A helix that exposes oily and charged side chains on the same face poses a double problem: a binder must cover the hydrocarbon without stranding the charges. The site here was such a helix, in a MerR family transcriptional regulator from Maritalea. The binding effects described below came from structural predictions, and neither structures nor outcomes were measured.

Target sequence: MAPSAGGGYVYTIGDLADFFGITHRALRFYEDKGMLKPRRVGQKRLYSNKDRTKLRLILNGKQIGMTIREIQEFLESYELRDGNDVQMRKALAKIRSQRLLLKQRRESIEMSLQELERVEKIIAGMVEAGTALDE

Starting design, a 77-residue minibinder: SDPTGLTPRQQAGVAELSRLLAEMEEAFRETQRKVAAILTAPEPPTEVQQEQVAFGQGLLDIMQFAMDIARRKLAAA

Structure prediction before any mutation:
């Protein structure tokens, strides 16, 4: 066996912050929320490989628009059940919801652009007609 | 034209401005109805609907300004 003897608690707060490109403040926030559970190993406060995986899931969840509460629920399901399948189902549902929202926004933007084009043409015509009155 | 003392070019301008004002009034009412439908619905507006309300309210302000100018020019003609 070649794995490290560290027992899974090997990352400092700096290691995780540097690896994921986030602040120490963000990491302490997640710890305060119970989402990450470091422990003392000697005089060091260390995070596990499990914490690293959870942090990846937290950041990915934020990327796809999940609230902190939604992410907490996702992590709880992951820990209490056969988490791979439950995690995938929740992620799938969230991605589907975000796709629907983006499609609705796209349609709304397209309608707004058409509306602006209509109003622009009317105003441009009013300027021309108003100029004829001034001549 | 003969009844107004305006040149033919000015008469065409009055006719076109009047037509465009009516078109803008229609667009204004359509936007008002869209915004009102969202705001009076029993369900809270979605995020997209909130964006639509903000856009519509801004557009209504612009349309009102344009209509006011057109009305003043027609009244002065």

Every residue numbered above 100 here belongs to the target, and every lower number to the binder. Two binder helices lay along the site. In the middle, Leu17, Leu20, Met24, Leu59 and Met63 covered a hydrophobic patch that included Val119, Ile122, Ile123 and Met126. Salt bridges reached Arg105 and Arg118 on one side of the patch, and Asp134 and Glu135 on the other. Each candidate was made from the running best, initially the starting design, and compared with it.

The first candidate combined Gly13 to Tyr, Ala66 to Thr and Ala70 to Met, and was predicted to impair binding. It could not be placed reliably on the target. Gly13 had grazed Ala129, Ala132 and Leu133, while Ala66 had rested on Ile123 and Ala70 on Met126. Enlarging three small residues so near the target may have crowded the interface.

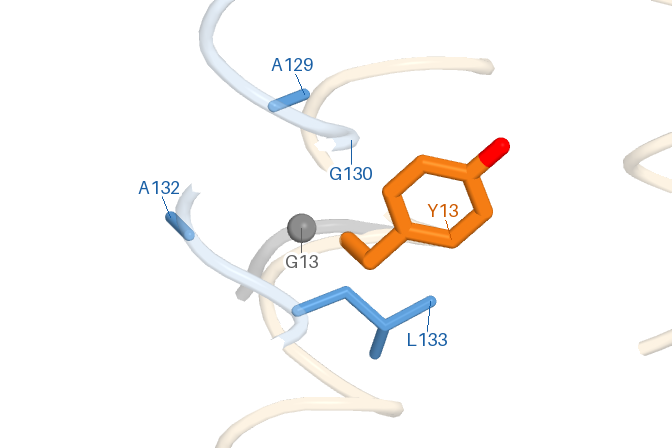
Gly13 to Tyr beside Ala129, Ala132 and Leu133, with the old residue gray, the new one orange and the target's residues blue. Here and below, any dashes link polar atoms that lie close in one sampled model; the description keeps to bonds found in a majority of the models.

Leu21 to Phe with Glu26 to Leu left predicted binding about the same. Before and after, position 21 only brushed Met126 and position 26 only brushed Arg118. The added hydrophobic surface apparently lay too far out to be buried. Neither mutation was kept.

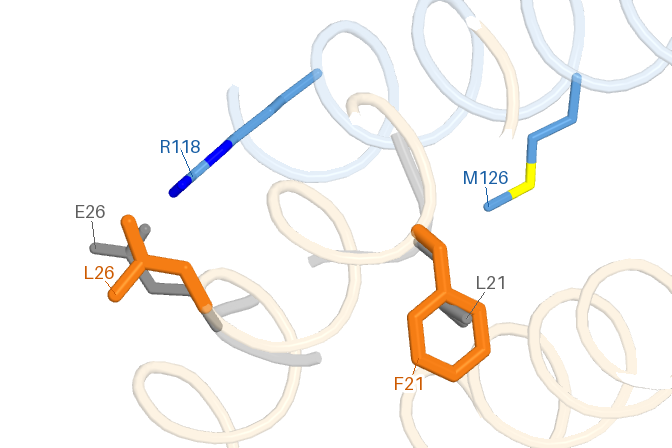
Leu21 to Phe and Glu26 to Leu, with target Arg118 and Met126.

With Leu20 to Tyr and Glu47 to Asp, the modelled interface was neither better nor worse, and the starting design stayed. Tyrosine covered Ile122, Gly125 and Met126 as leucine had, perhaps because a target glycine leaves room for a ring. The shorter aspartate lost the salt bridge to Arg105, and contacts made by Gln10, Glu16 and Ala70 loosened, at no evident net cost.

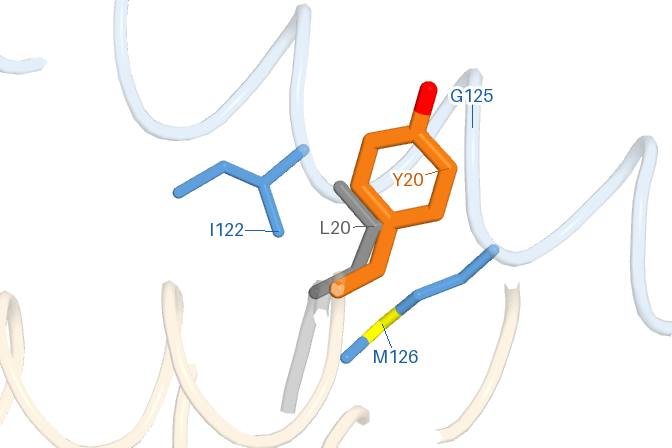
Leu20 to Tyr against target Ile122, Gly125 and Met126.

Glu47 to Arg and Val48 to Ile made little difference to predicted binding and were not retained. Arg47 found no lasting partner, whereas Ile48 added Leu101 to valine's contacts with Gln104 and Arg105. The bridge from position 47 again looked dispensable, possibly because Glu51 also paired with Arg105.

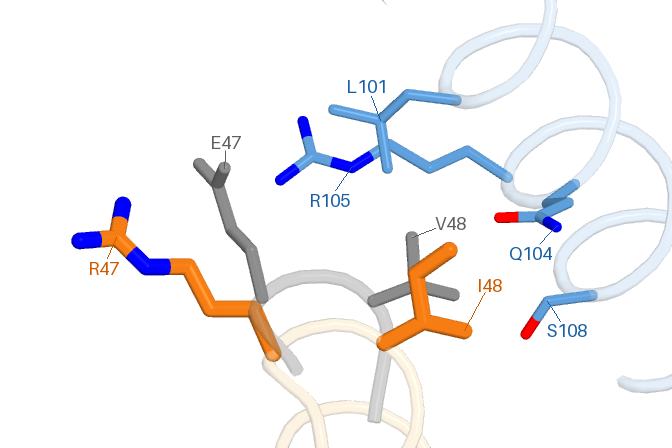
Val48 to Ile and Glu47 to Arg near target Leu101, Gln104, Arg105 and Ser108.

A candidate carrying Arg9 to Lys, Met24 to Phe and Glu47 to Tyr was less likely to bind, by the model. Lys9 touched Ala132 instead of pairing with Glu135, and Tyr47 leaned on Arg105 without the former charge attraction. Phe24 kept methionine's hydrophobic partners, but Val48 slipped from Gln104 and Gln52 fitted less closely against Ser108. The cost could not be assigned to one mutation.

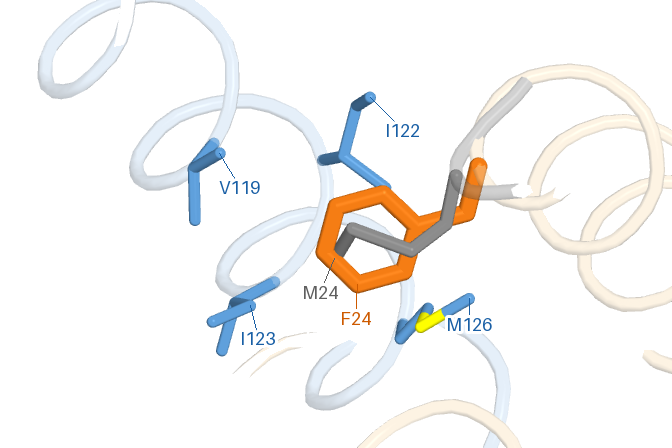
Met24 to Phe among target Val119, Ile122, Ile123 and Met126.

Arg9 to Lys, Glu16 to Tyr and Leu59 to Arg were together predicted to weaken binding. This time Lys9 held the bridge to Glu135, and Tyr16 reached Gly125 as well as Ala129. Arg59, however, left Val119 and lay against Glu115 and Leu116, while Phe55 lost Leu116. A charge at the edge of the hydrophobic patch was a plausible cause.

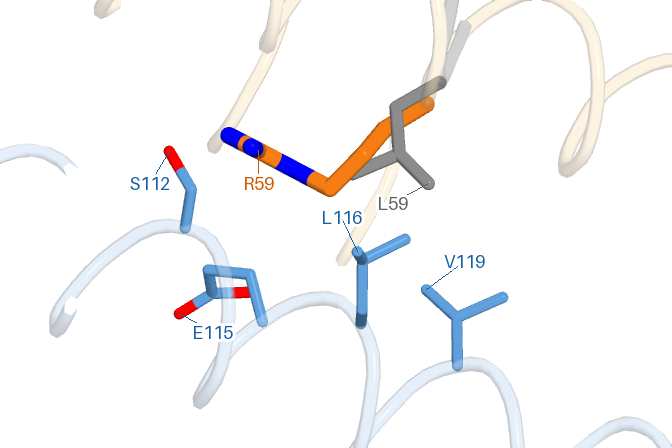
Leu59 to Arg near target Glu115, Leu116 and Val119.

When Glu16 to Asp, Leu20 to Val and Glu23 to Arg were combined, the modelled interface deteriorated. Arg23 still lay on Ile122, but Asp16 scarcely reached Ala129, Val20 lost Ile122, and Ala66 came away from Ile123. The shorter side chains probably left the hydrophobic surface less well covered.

◆ What the task requires ◆
Write out each line again, exactly as it appears above, except for any picture.

◆ Response to the exercise ◆
A helix that exposes oily and charged side chains on the same face poses a double problem: a binder must cover the hydrocarbon without stranding the charges. The site here was such a helix, in a MerR family transcriptional regulator from Maritalea. The binding effects described below came from structural predictions, and neither structures nor outcomes were measured.

Target sequence: MAPSAGGGYVYTIGDLADFFGITHRALRFYEDKGMLKPRRVGQKRLYSNKDRTKLRLILNGKQIGMTIREIQEFLESYELRDGNDVQMRKALAKIRSQRLLLKQRRESIEMSLQELERVEKIIAGMVEAGTALDE

Starting design, a 77-residue minibinder: SDPTGLTPRQQAGVAELSRLLAEMEEAFRETQRKVAAILTAPEPPTEVQQEQVAFGQGLLDIMQFAMDIARRKLAAA

Structure prediction before any mutation:
């Protein structure tokens, strides 16, 4: 066996912050929320490989628009059940919801652009007609 | 034209401005109805609907300004 003897608690707060490109403040926030559970190993406060995986899931969840509460629920399901399948189902549902929202926004933007084009043409015509009155 | 003392070019301008004002009034009412439908619905507006309300309210302000100018020019003609 070649794995490290560290027992899974090997990352400092700096290691995780540097690896994921986030602040120490963000990491302490997640710890305060119970989402990450470091422990003392000697005089060091260390995070596990499990914490690293959870942090990846937290950041990915934020990327796809999940609230902190939604992410907490996702992590709880992951820990209490056969988490791979439950995690995938929740992620799938969230991605589907975000796709629907983006499609609705796209349609709304397209309608707004058409509306602006209509109003622009009317105003441009009013300027021309108003100029004829001034001549 | 003969009844107004305006040149033919000015008469065409009055006719076109009047037509465009009516078109803008229609667009204004359509936007008002869209915004009102969202705001009076029993369900809270979605995020997209909130964006639509903000856009519509801004557009209504612009349309009102344009209509006011057109009305003043027609009244002065």

Every residue numbered above 100 here belongs to the target, and every lower number to the binder. Two binder helices lay along the site. In the middle, Leu17, Leu20, Met24, Leu59 and Met63 covered a hydrophobic patch that included Val119, Ile122, Ile123 and Met126. Salt bridges reached Arg105 and Arg118 on one side of the patch, and Asp134 and Glu135 on the other. Each candidate was made from the running best, initially the starting design, and compared with it.

The first candidate combined Gly13 to Tyr, Ala66 to Thr and Ala70 to Met, and was predicted to impair binding. It could not be placed reliably on the target. Gly13 had grazed Ala129, Ala132 and Leu133, while Ala66 had rested on Ile123 and Ala70 on Met126. Enlarging three small residues so near the target may have crowded the interface.

Gly13 to Tyr beside Ala129, Ala132 and Leu133, with the old residue gray, the new one orange and the target's residues blue. Here and below, any dashes link polar atoms that lie close in one sampled model; the description keeps to bonds found in a majority of the models.

Leu21 to Phe with Glu26 to Leu left predicted binding about the same. Before and after, position 21 only brushed Met126 and position 26 only brushed Arg118. The added hydrophobic surface apparently lay too far out to be buried. Neither mutation was kept.

Leu21 to Phe and Glu26 to Leu, with target Arg118 and Met126.

With Leu20 to Tyr and Glu47 to Asp, the modelled interface was neither better nor worse, and the starting design stayed. Tyrosine covered Ile122, Gly125 and Met126 as leucine had, perhaps because a target glycine leaves room for a ring. The shorter aspartate lost the salt bridge to Arg105, and contacts made by Gln10, Glu16 and Ala70 loosened, at no evident net cost.

Leu20 to Tyr against target Ile122, Gly125 and Met126.

Glu47 to Arg and Val48 to Ile made little difference to predicted binding and were not retained. Arg47 found no lasting partner, whereas Ile48 added Leu101 to valine's contacts with Gln104 and Arg105. The bridge from position 47 again looked dispensable, possibly because Glu51 also paired with Arg105.

Val48 to Ile and Glu47 to Arg near target Leu101, Gln104, Arg105 and Ser108.

A candidate carrying Arg9 to Lys, Met24 to Phe and Glu47 to Tyr was less likely to bind, by the model. Lys9 touched Ala132 instead of pairing with Glu135, and Tyr47 leaned on Arg105 without the former charge attraction. Phe24 kept methionine's hydrophobic partners, but Val48 slipped from Gln104 and Gln52 fitted less closely against Ser108. The cost could not be assigned to one mutation.

Met24 to Phe among target Val119, Ile122, Ile123 and Met126.

Arg9 to Lys, Glu16 to Tyr and Leu59 to Arg were together predicted to weaken binding. This time Lys9 held the bridge to Glu135, and Tyr16 reached Gly125 as well as Ala129. Arg59, however, left Val119 and lay against Glu115 and Leu116, while Phe55 lost Leu116. A charge at the edge of the hydrophobic patch was a plausible cause.

Leu59 to Arg near target Glu115, Leu116 and Val119.

When Glu16 to Asp, Leu20 to Val and Glu23 to Arg were combined, the modelled interface deteriorated. Arg23 still lay on Ile122, but Asp16 scarcely reached Ala129, Val20 lost Ile122, and Ala66 came away from Ile123. The shorter side chains probably left the hydrophobic surface less well covered.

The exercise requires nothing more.